Było to w sobotę rano w Poniatowie (woj. lubelskie). Na klatce schodowej w jednym z bloków mieszkalnych doszło do pożaru. Policjanci ustalili, że na czwartym piętrze doszło do podpalenia wycieraczki przed drzwiami jednego z mieszkań.
Od ognia zajęły się drzwi wejściowe do mieszkania oraz oświetlenie na klatce schodowej.
Z powodu pożaru, swoje mieszkania opuściło 15 osób. Na szczęście pożar został szybko ugaszony i nikomu nic się nie stało.

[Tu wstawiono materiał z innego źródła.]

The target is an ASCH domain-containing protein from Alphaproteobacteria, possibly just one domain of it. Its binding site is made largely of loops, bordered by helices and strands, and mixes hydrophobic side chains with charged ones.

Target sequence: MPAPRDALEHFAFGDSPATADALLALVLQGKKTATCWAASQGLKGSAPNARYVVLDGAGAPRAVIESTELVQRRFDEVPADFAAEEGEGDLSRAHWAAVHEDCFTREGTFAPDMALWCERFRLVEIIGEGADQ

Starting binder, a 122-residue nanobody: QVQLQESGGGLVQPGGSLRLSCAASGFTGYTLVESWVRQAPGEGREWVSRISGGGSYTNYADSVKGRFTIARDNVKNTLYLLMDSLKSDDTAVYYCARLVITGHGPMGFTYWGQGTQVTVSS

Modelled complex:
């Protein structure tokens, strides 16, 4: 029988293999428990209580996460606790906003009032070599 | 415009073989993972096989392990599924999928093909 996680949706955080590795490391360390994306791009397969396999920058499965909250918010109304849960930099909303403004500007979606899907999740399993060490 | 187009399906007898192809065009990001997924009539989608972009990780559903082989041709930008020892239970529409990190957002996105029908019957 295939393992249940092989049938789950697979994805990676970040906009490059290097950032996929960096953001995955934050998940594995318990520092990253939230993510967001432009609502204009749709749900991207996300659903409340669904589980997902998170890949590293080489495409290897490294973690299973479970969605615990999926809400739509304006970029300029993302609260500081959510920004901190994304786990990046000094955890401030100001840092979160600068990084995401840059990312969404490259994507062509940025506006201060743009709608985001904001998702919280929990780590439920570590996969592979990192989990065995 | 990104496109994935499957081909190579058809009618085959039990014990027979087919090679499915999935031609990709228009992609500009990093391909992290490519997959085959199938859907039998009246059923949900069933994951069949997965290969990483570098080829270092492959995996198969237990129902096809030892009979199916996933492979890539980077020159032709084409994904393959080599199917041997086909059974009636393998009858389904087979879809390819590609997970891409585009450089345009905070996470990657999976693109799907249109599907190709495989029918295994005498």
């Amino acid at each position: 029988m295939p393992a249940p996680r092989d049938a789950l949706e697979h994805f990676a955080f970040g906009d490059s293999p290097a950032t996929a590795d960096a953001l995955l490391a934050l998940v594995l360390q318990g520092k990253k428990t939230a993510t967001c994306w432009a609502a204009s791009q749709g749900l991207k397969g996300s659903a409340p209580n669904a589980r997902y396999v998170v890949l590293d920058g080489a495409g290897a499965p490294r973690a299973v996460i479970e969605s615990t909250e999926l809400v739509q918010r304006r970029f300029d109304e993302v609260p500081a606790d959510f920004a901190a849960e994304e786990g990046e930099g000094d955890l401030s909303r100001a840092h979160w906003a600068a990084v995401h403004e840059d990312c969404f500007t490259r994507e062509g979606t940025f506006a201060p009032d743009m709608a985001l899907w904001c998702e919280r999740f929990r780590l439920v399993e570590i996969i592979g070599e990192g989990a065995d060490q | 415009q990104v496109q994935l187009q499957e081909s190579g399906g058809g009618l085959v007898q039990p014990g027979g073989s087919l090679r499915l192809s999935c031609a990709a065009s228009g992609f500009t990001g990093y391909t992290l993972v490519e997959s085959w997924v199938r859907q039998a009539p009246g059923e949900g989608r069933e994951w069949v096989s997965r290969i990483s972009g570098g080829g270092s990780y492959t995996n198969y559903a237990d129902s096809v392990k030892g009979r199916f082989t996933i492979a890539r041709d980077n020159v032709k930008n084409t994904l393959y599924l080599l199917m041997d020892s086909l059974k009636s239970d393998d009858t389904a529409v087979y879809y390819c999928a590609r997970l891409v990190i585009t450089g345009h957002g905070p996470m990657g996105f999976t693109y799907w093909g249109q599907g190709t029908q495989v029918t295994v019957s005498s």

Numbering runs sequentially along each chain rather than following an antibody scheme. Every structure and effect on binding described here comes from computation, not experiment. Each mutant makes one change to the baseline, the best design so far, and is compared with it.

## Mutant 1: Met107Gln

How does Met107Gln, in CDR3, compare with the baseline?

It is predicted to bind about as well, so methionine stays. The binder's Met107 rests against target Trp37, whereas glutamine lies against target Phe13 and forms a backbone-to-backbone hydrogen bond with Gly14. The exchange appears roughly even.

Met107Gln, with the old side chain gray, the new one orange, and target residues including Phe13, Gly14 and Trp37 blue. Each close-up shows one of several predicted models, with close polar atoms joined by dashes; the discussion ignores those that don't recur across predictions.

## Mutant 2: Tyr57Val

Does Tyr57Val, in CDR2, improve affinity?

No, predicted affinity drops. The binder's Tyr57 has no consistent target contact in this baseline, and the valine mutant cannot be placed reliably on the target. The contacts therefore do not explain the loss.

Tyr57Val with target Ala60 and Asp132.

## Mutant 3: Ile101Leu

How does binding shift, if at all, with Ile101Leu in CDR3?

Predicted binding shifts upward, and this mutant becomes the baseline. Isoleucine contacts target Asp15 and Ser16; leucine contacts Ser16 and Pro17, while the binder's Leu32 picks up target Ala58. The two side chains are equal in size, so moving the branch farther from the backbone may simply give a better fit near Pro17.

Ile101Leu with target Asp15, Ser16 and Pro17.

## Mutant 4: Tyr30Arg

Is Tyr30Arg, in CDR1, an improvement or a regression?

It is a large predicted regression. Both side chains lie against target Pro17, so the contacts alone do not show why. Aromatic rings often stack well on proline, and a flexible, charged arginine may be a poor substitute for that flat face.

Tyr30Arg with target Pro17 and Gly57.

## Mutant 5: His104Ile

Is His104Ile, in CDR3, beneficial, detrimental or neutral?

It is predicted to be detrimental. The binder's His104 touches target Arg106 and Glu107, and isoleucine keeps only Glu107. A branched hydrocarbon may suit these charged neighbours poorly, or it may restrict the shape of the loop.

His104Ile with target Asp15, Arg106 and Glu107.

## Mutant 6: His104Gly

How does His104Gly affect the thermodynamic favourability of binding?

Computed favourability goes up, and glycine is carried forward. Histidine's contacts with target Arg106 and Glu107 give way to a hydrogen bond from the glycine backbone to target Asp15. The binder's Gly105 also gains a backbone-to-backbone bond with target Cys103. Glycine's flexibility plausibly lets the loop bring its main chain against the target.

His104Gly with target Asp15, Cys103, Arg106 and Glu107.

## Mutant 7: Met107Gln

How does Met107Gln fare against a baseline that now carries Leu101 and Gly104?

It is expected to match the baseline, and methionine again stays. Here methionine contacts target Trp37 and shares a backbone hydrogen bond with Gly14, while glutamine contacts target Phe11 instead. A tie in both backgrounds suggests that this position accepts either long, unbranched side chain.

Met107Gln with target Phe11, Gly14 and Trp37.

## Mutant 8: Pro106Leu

Jak doszło do pożaru wycieraczki? Kilka godzin po zdarzeniu, policjanci zatrzymali 22-letniego mężczyznę mogącego mieć związek ze sprawą podpalenia.
- Mężczyzna przyznał się do podpalenia wycieraczki - poinformował oficer prasowy. - Wyjaśnił, że chciał się zemścić na koledze, który opowiada o nim nieprawdziwe rzeczy.
22-latek usłyszał zarzut spowodowania zdarzenia zagrażającego życiu i zdrowiu wielu osób. Grozi mu kara do 10 lat pozbawienia wolności. Mężczyzna został objęty dozorem policyjnym.